Last fall, Mattiello and the Rhode Island Democratic Party endorsed pro-Trump conservative Michael Earnheart, who recently changed his affiliation from Republican to Democrat, in his bid against incumbent Representative Moira Walsh, a vocal Mattiello critic. A Mattiello-controlled PAC donated $1,000 to the
campaign, the maximum allowable amount.
Why would the party endorse a candidate well known for a since-deleted racist string of tweets referring to undocumented immigrants as “self-entitled lawbreakers and thieves” and Muslim immigrants to the United Kingdom as “garbage human beings”? Walsh told Slate magazine that the endorsement was punishment for her opposition to his leadership.

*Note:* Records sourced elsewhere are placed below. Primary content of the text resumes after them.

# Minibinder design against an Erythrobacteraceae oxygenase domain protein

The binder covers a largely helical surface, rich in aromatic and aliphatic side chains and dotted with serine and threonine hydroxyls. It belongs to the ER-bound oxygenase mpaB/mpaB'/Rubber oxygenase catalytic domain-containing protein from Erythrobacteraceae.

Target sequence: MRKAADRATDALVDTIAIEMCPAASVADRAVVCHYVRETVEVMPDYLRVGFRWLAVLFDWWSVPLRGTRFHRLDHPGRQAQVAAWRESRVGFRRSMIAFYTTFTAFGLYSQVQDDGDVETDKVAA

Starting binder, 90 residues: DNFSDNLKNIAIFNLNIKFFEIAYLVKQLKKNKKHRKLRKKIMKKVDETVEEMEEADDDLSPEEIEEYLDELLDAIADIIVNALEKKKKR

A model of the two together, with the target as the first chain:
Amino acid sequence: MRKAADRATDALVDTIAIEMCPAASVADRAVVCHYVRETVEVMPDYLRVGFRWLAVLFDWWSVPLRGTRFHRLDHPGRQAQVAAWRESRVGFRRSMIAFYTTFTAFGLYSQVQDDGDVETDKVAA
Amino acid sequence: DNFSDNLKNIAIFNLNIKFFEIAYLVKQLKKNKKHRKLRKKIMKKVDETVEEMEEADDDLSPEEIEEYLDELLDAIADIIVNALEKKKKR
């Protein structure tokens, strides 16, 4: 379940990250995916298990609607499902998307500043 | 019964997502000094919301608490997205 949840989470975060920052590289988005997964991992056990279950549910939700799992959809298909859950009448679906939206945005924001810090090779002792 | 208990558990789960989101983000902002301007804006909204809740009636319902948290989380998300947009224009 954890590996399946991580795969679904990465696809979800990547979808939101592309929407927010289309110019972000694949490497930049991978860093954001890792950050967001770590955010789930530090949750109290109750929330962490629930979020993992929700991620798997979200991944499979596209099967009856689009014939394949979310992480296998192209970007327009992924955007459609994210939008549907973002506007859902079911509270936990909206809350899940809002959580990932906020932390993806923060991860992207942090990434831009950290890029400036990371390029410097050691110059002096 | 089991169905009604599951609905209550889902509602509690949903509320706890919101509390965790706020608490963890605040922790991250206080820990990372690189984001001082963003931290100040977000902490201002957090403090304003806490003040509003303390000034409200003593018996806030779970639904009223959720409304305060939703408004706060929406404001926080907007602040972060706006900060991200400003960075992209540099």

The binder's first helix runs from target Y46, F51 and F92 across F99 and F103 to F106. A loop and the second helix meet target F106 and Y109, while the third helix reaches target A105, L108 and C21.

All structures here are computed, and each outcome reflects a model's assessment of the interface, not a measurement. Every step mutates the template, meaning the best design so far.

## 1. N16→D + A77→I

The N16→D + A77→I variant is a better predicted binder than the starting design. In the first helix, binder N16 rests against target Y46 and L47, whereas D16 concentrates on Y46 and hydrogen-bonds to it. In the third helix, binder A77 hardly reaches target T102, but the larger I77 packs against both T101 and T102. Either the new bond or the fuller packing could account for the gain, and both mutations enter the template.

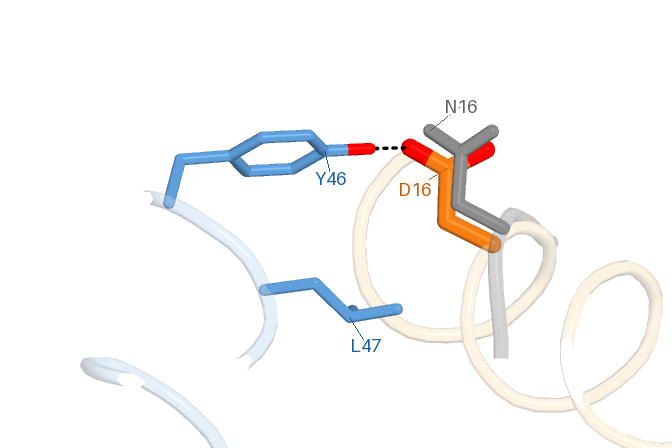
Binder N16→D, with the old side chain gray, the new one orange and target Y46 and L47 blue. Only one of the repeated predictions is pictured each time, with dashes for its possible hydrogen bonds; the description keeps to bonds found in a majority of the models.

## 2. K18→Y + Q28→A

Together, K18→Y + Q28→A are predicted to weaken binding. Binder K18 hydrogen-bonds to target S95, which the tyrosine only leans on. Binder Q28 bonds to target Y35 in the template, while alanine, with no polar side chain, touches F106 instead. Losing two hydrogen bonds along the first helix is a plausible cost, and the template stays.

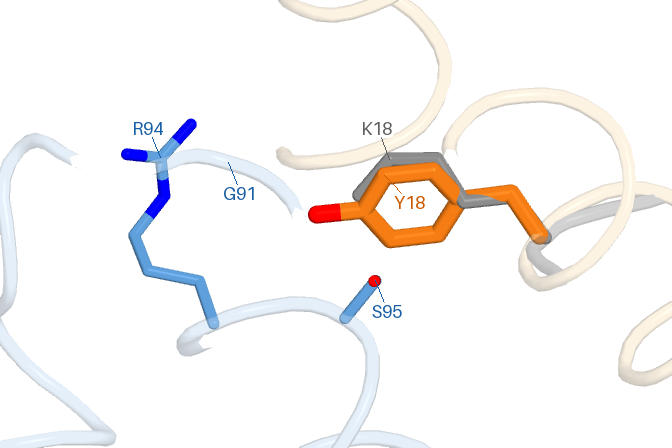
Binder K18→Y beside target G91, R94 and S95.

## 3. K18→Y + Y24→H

In fact, a majority of Mattiello’s opposition, especially within the house, are women. Much of this is due to his mishandling of sexual harassment allegations against Rep. Cale Keable by Rep. Katherine Kazarian. Mattiello did not remove or reprimand Keable, claiming it was “not Statehouse business,” as he told WPRI Eyewitness News. Though Kazarian possesses sexually harassing text messages from Keable, Mattiello maintained that he had no specific facts or evidence to support the allegations. Though Kazarian had lodged multiple complaints as early as 2015, Mattiello did not remove Keable from his position as chairman of the House Judiciary Committeefor years. He did so personally an hour and a half after the story aired.
Rhode Island may be known for a boss style political culture, but the rising organized criticism towards one of the state’s most powerful men might signal a turn to progressivism in the House. However, this is only possible with continuous pressure to establish greater transparency and division of power within the state government. With Rhode Island’s uniquely centralized House structure, activists and critics must channel action uniquely as well. As revealed by the Kazarian and Keable situation, public pressure has forced Mattiello’s hand. It is another explanation as to why he scheduled a vote on the Reproductive Privacy Act—on which he voted no—after consistently promising not to. With a case like Mattiello on our hands, citizen mobilization in Rhode Island might be the key to break up a very compact political circle.
BRIONNE FRAZIER B'20 unfortunately cannot vote in the state of Rhode Island.